EraNusantara – Gejolak harga komoditas pangan, khususnya cabai rawit merah, kembali menjadi sorotan utama menjelang bulan suci Ramadan. Kenaikan harga yang signifikan ini, yang kerap disebut sebagai fenomena tahunan, kini ditanggapi serius oleh Badan Pangan Nasional (Bapanas) dengan strategi intervensi cepat demi menjaga stabilitas daya beli masyarakat.
Deputi Ketersediaan dan Stabilisasi Pangan Bapanas, I Gusti Ketut Astawa, menjelaskan bahwa fluktuasi harga ini tak lepas dari faktor cuaca ekstrem dan curah hujan yang sulit diprediksi, mengganggu pasokan dari sentra produksi. Kondisi ini, jika dibiarkan, tentu akan memberatkan beban ekonomi rumah tangga, terutama saat kebutuhan pokok cenderung meningkat di awal Ramadan.

Untuk merespons situasi ini, pemerintah melalui Bapanas telah menginisiasi langkah konkret. Mereka bertindak sebagai jembatan, menghubungkan langsung pasokan cabai rawit merah dari daerah-daerah produsen ke pusat-pusat distribusi utama seperti Pasar Induk Kramat Jati (PIKJ) dan Tanah Tinggi. Harapannya, cabai dari petani binaan Kementerian Pertanian (Kementan) yang harganya masih terkendali, dapat segera meredakan tekanan harga di pasaran.

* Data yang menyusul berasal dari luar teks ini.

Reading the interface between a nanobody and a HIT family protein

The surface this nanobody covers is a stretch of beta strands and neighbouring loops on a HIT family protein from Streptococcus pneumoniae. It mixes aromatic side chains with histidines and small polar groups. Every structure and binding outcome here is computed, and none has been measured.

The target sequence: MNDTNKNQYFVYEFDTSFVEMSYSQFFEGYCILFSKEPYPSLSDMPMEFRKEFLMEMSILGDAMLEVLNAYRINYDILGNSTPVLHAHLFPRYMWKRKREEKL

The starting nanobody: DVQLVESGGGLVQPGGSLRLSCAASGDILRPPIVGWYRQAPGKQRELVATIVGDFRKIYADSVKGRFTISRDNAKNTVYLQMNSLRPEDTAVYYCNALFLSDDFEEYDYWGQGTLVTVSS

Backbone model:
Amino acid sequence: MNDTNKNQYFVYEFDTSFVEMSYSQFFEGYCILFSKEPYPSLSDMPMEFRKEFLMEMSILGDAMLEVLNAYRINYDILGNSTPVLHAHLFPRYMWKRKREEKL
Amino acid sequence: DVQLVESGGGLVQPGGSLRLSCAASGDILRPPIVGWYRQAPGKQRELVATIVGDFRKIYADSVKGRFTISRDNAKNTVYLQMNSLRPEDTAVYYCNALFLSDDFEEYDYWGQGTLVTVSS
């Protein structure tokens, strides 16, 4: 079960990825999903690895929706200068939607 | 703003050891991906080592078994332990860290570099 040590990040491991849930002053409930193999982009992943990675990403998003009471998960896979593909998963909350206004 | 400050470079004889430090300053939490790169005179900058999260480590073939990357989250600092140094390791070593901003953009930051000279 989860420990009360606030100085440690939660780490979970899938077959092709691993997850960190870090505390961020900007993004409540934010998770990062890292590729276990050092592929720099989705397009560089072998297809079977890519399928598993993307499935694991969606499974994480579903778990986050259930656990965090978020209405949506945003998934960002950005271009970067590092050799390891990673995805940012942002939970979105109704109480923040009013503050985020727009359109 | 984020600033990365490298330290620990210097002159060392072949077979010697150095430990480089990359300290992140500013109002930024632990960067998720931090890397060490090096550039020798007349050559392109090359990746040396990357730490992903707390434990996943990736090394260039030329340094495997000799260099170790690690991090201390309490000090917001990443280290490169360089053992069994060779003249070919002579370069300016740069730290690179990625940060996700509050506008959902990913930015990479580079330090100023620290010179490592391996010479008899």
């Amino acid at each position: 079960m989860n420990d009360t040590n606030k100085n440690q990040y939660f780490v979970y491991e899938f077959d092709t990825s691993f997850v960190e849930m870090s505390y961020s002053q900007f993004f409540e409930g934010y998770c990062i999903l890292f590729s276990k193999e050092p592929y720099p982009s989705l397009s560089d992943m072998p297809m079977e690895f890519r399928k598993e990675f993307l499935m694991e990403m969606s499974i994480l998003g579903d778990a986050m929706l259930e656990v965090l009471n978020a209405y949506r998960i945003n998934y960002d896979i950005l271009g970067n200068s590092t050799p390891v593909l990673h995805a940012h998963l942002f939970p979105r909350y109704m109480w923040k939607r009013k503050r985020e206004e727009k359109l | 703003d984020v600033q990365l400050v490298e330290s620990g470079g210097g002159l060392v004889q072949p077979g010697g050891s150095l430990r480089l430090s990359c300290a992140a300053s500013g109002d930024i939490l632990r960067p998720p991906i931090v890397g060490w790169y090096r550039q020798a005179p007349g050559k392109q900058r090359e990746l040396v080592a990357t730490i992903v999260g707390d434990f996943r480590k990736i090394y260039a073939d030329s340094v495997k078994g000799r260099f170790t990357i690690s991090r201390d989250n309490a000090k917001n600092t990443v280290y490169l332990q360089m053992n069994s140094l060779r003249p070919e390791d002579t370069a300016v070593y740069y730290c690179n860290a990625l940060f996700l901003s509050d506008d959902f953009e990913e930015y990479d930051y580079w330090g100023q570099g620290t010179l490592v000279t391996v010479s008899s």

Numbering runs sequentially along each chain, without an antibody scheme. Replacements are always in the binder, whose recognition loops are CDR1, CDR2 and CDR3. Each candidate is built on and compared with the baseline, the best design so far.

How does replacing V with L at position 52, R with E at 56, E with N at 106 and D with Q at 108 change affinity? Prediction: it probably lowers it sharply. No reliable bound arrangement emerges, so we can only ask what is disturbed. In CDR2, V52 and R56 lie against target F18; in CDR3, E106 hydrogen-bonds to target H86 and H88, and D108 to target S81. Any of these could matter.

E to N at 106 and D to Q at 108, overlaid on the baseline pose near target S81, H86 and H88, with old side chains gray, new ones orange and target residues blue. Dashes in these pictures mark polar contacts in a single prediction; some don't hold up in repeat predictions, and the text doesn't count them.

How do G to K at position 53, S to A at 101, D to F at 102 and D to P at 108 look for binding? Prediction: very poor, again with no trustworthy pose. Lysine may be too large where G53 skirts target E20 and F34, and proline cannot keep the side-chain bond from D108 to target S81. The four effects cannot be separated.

"Kami terus berupaya keras. Setelah rapat koordinasi dengan para ‘Champion’ (mitra strategis), tim kami bergerak cepat mencari lokasi pasokan. Potensi besar ada di Bandung dan sekitarnya, seperti Lembang," ungkap Ketut dalam keterangan resminya, Kamis (19/2/2026), sebagaimana dilansir eranusantara.co. "Kami akan gelontorkan pasokan ke pasar induk dalam jumlah besar agar harga di tingkat grosir bisa segera terkoreksi."
Skema harga yang ditetapkan pun cukup transparan dan terstruktur. Cabai yang disalurkan ke pasar induk akan dibanderol Rp 45.000 per kilogram (kg) di tingkat petani. Para pedagang di pasar induk diharapkan dapat menyerapnya dengan harga Rp 50.000 per kg, dan selanjutnya melepasnya secara eceran kepada konsumen di kisaran Rp 60.000 hingga Rp 65.000 per kg. Ini menunjukkan upaya pemerintah untuk menjaga margin yang wajar di setiap rantai pasok.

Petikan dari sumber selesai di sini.